The thing that motivated me to watch Pausch's interview (again) tonight, was an online conversation that I had with Matt Bushby, spouse of missing Manitoba woman, Claudette Osborne. Matt, whom I became friends with because of my IPP (Independent Professional Project), is one of the most positive people I've ever met. Throughout his ordeal, of losing his 'soul mate,' and raising his children without their mother, Matt has shown a great deal of positivity and strength.
(Which is why I decided to google Pausch; because Matt Bushby's attitude reminded me of Randy Pausch's.)
Tonight, during my online chat with Matt, he encouraged me to continue on with my battle to butt out.

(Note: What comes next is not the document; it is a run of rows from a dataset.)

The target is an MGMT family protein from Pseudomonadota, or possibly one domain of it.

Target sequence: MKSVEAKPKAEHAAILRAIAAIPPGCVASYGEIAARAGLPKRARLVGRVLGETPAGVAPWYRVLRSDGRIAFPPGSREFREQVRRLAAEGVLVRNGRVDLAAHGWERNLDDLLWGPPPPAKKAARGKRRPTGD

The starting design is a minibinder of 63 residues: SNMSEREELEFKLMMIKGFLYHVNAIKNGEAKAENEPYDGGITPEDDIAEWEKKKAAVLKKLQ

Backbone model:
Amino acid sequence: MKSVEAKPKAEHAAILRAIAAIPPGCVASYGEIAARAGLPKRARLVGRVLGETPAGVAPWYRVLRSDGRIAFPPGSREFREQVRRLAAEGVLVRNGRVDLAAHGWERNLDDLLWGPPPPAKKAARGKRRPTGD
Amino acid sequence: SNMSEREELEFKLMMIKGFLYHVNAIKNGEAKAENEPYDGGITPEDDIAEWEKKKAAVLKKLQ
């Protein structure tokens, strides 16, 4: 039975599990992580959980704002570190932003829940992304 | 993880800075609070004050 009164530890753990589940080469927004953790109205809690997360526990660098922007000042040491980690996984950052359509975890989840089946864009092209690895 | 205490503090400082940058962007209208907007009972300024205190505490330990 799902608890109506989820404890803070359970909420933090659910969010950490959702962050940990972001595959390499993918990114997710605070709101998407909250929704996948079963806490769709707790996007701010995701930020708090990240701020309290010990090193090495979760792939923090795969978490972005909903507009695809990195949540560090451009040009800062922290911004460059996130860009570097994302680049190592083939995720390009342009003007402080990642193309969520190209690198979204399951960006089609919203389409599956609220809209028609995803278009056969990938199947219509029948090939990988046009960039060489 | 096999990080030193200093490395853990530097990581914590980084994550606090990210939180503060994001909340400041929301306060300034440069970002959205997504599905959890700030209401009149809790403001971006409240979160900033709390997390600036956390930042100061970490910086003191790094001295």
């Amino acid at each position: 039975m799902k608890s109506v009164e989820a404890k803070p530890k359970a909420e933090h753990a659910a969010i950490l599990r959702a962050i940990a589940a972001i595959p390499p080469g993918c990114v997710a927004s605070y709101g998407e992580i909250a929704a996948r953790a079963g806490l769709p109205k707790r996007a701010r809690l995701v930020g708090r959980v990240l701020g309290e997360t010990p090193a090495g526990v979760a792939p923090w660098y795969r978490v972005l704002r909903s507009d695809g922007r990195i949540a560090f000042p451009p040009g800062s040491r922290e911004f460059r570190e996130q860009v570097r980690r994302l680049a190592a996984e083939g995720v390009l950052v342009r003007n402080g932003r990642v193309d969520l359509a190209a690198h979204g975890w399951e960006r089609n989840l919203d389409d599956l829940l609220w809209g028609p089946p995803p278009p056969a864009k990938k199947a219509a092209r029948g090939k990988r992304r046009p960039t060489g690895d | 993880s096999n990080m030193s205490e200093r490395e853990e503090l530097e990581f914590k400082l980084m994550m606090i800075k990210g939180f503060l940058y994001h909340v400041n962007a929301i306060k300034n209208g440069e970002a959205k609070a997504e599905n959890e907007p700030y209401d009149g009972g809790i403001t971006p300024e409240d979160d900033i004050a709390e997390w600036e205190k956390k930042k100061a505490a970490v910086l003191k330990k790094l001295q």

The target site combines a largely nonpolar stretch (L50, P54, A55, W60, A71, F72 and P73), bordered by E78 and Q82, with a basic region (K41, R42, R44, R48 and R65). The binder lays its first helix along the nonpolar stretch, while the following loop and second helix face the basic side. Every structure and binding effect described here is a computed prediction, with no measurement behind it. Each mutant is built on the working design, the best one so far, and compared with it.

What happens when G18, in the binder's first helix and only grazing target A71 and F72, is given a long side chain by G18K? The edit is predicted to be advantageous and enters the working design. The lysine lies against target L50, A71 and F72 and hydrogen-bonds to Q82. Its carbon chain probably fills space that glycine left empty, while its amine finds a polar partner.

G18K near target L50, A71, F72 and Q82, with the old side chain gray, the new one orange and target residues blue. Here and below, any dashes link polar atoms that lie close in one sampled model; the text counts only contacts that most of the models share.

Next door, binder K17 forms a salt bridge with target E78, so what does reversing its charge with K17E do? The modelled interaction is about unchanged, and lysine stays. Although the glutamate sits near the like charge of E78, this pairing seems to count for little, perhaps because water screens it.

He reminded me that self-pity can be very self absorbing, and that I should want to quit more than anything, based on how strong my desire to continue to smoke is.
I was inspired.
As Matt and I chatted, he told me about the new challenge that Claudette's family is doing in honour of her. (Her mother and other family members are walking to Winnipeg from Norway House. -- That's almost 800 km -- To raise awareness about her and about the No Stone Unturned concert that is taking place at the Forks this Friday.)
Matt told me about how proud he was of Claudette's family, for taking this journey, and said that he will take part in the last leg of the walk from Ashern to Winnipeg.
Throughout our conversation, Matt maintained a positive attitude, articulating in a way that seemed unfathomable to me (based on what he and his family have been through...)
And then he said something that was so profound to me; after I told him that I liked his attitude and his take on life (especially since his life has been extremely difficult since Claudette went missing.) He said:
"I will never, I think, not feel pain and frustration on how the last few years (of my life) have gone, but I won't let it ruin me either."
After he said that I felt like a big baby! -- Here I am feeling utterly and completely sorry for myself because I can't smoke, and Matt was comforting me! He's found a sort of peace with his life-situation that is a bazillion times more upsetting than mine. (I lost my cigarettes and he lost his wife! There isn't even a comparison there...)
Today, I am going to make a conscious effort to stop complaining about my life and about quitting smoking. It's time for me to snap out of it.